● Data records:

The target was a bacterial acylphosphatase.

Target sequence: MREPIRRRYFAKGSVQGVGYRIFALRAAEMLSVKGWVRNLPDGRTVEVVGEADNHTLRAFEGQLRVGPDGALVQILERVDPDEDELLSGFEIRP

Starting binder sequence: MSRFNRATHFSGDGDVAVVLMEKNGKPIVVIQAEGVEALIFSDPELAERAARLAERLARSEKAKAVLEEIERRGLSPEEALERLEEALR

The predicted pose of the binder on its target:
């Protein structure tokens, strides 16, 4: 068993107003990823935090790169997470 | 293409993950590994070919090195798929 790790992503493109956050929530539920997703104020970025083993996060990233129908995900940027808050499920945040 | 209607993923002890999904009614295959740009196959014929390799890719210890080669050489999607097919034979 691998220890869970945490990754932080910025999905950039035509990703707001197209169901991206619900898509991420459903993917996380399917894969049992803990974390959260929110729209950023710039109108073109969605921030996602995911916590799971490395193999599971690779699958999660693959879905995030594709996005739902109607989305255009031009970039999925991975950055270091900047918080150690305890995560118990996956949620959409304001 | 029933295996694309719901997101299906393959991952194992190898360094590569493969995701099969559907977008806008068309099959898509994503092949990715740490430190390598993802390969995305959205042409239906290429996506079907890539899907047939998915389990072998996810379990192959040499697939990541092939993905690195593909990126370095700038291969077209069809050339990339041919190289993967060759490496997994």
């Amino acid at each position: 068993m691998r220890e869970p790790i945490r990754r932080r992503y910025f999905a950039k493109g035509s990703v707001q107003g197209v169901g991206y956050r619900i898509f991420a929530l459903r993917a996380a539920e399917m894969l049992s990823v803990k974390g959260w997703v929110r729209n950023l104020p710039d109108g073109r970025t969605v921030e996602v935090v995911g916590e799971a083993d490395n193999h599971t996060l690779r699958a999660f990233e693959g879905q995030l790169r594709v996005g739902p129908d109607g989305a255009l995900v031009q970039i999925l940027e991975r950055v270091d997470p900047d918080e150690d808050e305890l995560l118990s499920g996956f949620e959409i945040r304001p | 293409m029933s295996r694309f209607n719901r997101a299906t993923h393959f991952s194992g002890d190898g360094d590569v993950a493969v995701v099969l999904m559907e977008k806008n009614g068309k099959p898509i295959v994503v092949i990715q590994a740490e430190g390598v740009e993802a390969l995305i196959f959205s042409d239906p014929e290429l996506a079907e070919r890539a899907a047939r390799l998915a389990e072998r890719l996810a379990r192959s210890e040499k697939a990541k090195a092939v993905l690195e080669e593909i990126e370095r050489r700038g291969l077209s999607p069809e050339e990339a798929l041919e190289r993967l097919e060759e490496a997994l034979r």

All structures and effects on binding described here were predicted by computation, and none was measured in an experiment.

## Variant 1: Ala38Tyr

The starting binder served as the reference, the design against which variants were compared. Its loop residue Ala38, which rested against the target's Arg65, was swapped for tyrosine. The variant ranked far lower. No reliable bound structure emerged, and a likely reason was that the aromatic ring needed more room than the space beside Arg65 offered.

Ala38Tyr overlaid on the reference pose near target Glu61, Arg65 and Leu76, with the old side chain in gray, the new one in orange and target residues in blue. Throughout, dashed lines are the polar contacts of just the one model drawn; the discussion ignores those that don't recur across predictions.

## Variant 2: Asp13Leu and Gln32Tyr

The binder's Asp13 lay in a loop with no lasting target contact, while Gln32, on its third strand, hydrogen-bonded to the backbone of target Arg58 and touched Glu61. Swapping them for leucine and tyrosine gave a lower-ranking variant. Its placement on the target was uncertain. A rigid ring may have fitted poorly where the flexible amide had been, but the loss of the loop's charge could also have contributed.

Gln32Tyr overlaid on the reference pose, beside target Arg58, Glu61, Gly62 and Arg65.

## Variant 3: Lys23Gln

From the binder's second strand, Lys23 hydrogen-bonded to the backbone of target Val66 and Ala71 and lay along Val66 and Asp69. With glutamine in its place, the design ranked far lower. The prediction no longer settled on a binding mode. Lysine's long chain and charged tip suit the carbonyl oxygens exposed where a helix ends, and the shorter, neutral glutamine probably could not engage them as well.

● Task requirements: Your task for the entries above: copy exactly the span starting with the line with "Ala38Tyr overlaid on" and going on through the line with "## Variant 3: Lys23Gln", both lines included, and nothing else.

● Problem solution:
Ala38Tyr overlaid on the reference pose near target Glu61, Arg65 and Leu76, with the old side chain in gray, the new one in orange and target residues in blue. Throughout, dashed lines are the polar contacts of just the one model drawn; the discussion ignores those that don't recur across predictions.

## Variant 2: Asp13Leu and Gln32Tyr

The binder's Asp13 lay in a loop with no lasting target contact, while Gln32, on its third strand, hydrogen-bonded to the backbone of target Arg58 and touched Glu61. Swapping them for leucine and tyrosine gave a lower-ranking variant. Its placement on the target was uncertain. A rigid ring may have fitted poorly where the flexible amide had been, but the loss of the loop's charge could also have contributed.

Gln32Tyr overlaid on the reference pose, beside target Arg58, Glu61, Gly62 and Arg65.

## Variant 3: Lys23Gln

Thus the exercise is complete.